Come morning, the door of the dungeon swung open, where the princess normally spent her time worrying, and which she had named the Royal Worry Chamber. In walked the priest, totally chained up, with the dragon pushing him forward. The dragon was dressed in a Jawan kimono, originally designed by Gucci for a Komodo dragon.

The princess was so startled by the looks of the dragon, that she upchucked as she was having her morning of the first bite of a disgusting toad. So she closed her mouth inadvertently as she upchucked, which caused her lips to smack, already placed on the toad. There was a short discussion among the rest of the family of the toad, and they decided, with seventeen votes for and nine against, that the smack counted as a kiss. The toad in the princess’s hand all of a sudden became a brave knight, nay, a brave young prince, with bulging muscles, in shining white armour (courtesy of Noalene’s design house), wielding a razor-sharp knife (courtesy of Solingen Steel Works GmbH), and with piercing determination in his eyes and soul (courtesy of the Almighty Creator). To complete his warrior-role, he had been gifted with a brain and an ego of Biblical proportions — courtesy of his Mensan parents.
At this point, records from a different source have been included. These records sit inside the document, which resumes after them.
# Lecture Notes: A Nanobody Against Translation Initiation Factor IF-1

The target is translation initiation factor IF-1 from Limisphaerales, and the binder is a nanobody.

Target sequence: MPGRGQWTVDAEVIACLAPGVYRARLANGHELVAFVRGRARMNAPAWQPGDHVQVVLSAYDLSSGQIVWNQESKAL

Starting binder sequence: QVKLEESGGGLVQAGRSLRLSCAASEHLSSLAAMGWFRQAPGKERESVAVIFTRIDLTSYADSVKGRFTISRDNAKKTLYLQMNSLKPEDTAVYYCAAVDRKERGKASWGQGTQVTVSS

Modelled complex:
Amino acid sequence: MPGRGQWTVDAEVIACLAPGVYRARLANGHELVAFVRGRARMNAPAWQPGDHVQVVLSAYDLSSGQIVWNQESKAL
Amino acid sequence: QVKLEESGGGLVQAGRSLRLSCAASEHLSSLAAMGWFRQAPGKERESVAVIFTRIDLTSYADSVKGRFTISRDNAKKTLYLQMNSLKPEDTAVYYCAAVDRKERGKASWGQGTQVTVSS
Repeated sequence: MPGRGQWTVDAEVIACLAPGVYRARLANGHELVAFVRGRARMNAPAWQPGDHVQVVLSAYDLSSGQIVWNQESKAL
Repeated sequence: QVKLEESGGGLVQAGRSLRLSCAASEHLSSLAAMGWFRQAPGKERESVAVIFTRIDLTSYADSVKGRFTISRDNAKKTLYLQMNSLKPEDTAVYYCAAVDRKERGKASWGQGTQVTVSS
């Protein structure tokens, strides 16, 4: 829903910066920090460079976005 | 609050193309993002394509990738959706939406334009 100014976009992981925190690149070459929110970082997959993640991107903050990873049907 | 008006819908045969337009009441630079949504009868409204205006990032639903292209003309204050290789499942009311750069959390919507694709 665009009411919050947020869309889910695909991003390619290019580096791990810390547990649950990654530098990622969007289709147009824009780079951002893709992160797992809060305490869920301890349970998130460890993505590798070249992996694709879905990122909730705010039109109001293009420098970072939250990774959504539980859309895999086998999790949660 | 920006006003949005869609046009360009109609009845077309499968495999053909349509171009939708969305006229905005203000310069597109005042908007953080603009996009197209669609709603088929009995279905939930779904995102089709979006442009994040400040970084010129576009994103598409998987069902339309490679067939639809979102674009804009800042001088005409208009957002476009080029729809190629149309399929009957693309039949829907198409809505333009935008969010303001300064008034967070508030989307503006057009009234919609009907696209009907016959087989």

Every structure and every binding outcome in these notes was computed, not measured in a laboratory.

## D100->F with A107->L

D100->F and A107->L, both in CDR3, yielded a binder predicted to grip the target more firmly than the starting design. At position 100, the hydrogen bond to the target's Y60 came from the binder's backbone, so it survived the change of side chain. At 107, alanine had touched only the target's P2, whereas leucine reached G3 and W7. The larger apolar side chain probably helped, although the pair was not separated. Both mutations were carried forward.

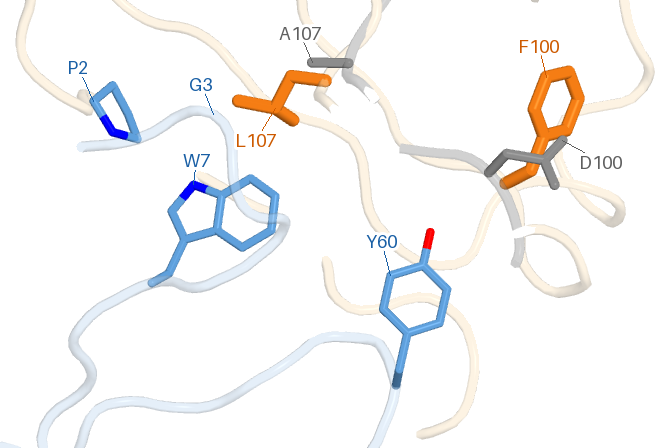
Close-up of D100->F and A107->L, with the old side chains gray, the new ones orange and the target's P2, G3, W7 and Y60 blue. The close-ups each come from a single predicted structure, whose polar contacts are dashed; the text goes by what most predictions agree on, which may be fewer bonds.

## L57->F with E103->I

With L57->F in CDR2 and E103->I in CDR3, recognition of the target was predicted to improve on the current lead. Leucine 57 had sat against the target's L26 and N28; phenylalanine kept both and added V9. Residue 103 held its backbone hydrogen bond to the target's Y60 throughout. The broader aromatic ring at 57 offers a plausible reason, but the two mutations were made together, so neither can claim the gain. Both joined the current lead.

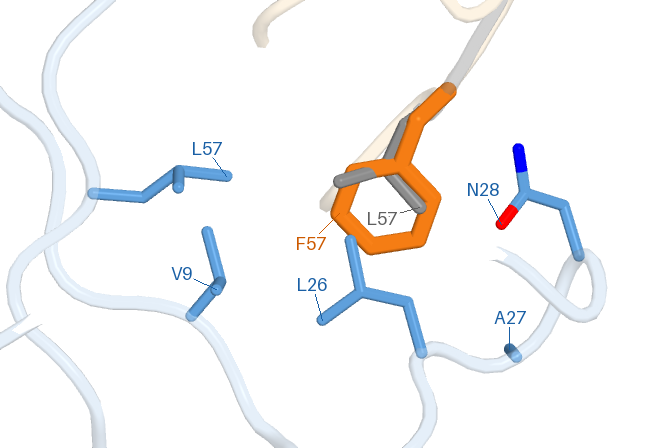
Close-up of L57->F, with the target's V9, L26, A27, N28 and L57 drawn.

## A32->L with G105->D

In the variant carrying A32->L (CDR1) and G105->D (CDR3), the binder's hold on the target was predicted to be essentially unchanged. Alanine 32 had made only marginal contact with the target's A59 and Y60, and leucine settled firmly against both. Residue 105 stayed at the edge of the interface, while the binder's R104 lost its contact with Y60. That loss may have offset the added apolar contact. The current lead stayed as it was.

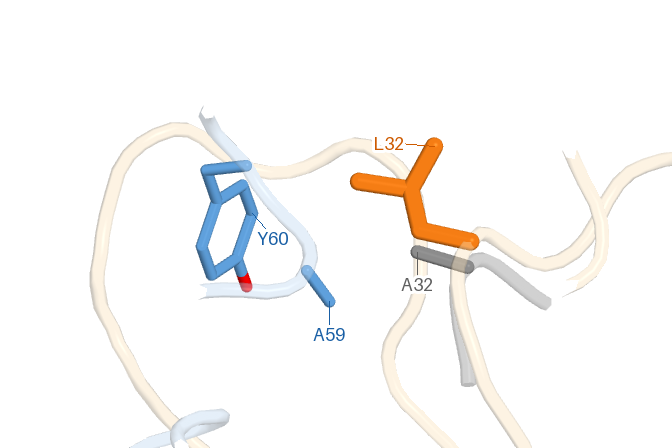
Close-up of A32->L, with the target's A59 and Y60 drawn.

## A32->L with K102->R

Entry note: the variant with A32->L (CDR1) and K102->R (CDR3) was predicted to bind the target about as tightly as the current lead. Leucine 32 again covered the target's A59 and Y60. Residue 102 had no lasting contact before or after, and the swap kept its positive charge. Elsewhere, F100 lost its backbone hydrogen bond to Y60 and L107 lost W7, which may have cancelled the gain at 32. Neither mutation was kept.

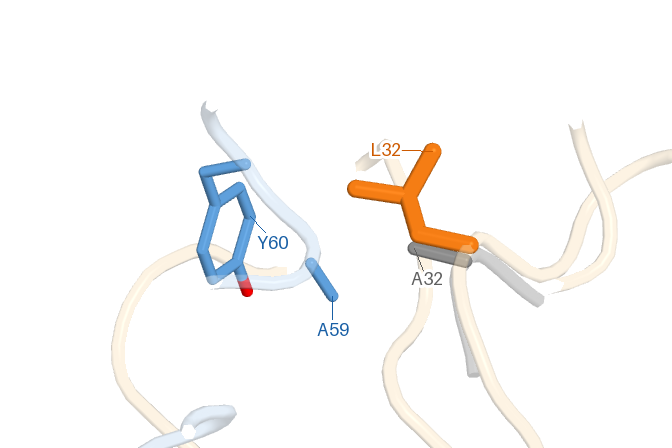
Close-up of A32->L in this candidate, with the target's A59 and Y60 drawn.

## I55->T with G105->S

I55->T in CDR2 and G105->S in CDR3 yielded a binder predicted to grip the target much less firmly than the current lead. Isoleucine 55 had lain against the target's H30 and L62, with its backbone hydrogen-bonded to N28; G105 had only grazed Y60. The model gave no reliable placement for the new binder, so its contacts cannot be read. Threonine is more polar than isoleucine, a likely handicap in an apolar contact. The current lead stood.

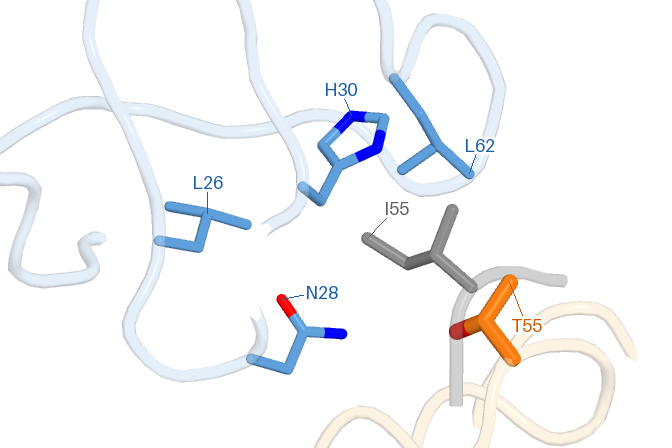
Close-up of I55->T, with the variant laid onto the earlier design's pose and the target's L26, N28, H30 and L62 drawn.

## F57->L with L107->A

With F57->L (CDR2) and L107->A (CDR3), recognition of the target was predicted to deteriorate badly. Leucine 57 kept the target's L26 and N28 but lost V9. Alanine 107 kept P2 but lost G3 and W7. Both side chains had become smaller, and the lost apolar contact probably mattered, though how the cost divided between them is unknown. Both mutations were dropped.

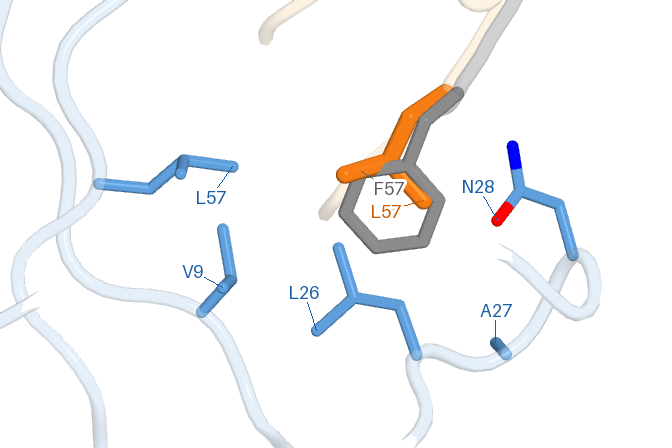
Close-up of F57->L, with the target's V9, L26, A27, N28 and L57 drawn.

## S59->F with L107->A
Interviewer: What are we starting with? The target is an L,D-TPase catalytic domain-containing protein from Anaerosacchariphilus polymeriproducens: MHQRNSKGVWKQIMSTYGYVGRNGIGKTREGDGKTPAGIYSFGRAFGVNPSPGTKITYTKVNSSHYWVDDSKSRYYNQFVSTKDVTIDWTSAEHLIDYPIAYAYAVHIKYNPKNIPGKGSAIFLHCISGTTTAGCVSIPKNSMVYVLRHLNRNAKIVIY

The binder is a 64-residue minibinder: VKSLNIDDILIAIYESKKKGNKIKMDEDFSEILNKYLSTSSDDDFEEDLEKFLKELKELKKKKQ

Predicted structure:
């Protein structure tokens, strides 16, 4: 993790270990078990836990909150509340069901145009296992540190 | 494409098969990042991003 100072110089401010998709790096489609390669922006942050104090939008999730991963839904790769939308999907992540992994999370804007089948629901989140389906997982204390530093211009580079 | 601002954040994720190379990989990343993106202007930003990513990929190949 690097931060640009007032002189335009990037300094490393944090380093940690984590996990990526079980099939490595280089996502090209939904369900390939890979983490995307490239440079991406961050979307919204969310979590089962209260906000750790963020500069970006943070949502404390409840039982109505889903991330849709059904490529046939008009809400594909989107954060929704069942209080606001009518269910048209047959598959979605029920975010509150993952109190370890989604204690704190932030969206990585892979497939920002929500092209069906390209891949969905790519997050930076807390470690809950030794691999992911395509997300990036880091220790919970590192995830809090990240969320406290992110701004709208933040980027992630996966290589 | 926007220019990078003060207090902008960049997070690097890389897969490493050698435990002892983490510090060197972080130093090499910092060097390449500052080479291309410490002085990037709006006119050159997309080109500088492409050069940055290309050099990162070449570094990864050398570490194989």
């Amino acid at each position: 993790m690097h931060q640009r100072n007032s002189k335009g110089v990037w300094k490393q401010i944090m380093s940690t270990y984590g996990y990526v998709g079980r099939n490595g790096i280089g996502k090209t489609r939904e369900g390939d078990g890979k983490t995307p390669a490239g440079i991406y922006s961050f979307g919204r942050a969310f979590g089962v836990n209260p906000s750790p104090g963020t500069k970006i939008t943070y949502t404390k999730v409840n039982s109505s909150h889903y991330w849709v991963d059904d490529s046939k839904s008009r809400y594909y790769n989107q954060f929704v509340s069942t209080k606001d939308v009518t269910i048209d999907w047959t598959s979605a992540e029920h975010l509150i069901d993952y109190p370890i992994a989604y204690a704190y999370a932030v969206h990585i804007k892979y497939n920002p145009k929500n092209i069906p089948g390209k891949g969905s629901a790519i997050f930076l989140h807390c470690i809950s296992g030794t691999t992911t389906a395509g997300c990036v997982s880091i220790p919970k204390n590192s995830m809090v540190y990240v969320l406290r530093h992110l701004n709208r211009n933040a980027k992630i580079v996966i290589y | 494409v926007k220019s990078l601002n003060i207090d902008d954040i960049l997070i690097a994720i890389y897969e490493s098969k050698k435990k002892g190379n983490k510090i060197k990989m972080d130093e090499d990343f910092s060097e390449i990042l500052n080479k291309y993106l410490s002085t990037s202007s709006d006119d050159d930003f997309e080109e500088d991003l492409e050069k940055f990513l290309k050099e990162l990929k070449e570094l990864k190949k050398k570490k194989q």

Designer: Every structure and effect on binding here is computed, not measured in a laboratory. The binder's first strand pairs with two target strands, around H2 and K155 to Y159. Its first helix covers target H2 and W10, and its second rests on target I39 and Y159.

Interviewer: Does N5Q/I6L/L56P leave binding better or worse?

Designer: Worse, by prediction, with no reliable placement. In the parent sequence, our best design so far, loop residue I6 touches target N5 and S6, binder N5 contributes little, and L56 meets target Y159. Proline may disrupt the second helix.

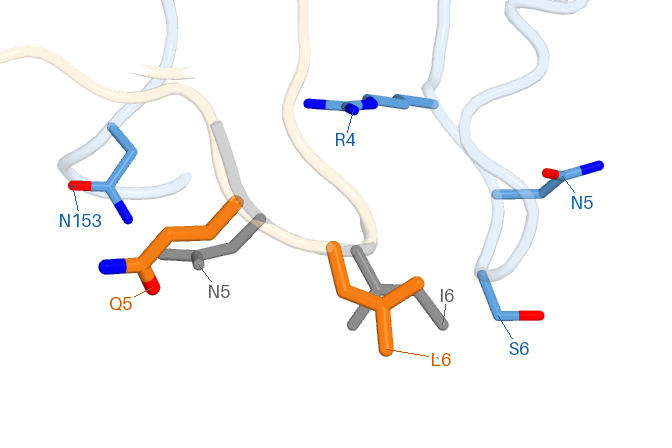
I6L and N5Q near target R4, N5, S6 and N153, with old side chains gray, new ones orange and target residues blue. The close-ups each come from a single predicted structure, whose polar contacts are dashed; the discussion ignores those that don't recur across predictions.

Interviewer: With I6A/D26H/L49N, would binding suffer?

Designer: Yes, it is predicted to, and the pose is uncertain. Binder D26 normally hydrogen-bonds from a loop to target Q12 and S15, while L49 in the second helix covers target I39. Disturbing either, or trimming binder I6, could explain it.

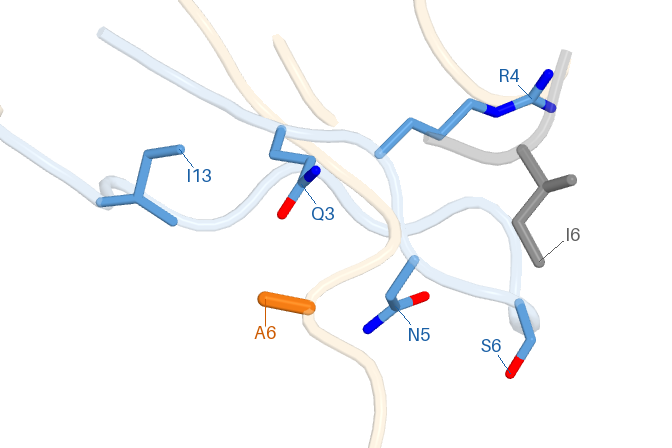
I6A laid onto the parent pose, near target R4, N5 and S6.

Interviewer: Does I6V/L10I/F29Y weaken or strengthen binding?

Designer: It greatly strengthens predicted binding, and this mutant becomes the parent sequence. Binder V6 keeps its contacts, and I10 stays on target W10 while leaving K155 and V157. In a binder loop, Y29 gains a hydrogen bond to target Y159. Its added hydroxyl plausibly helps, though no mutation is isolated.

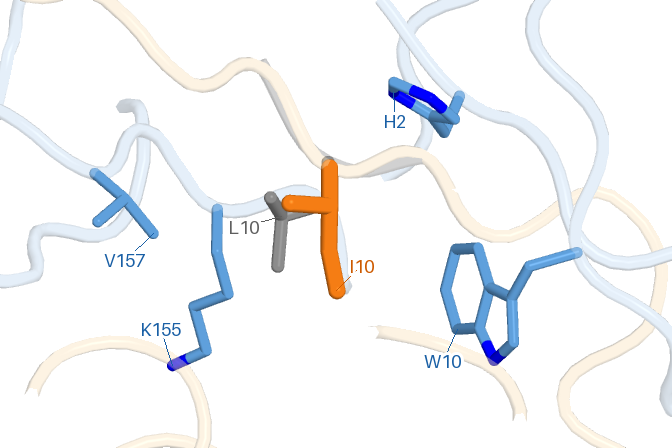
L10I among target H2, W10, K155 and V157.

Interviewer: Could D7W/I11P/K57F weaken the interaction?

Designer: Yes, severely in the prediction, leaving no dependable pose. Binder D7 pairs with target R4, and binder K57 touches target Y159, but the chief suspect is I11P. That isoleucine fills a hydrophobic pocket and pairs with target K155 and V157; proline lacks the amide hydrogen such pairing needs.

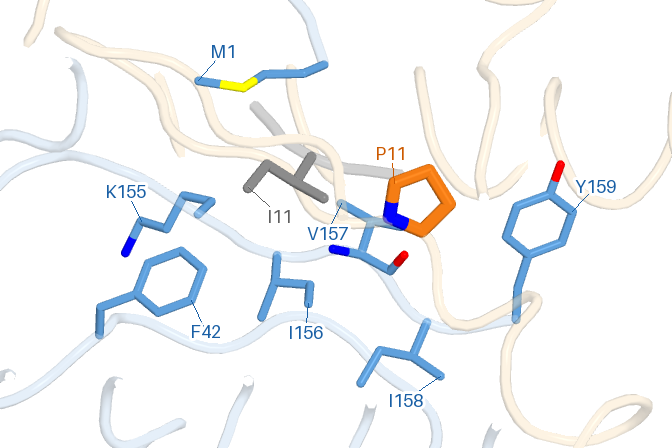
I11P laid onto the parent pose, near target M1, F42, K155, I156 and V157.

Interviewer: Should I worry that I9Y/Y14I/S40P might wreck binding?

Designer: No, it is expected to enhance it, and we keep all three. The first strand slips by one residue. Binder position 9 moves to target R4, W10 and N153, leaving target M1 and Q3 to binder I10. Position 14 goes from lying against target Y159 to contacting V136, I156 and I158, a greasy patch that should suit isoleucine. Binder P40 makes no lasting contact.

The prince swung forward, stepping over the pushed-over, trembling young body of the beautiful princess; he cut the chains of the priest, who in record time (24 hundreds of a second, beating the world record by 3 hundreds of a second) blessed the young prince. Then the prince had no more obstacles but to conveniently end the story by lopping off all seven heads of the dragon.

With his last breath, the hind-facing hind-head said, sarcastically, while his self’s other heads were being chopped off, “I told you guys, didn’t I, that you should marry a nice, pleasant fire-spitting dragon-girl with seven heads, who is a good cook, keeps the house clean, and is pious and goes to church every Su…” and his head was chopped off.

Then the prince and the princess found their way up from the dungeon to the king, who awarded the couple with 1000 golden Dukats and gave his blessings to their marriage.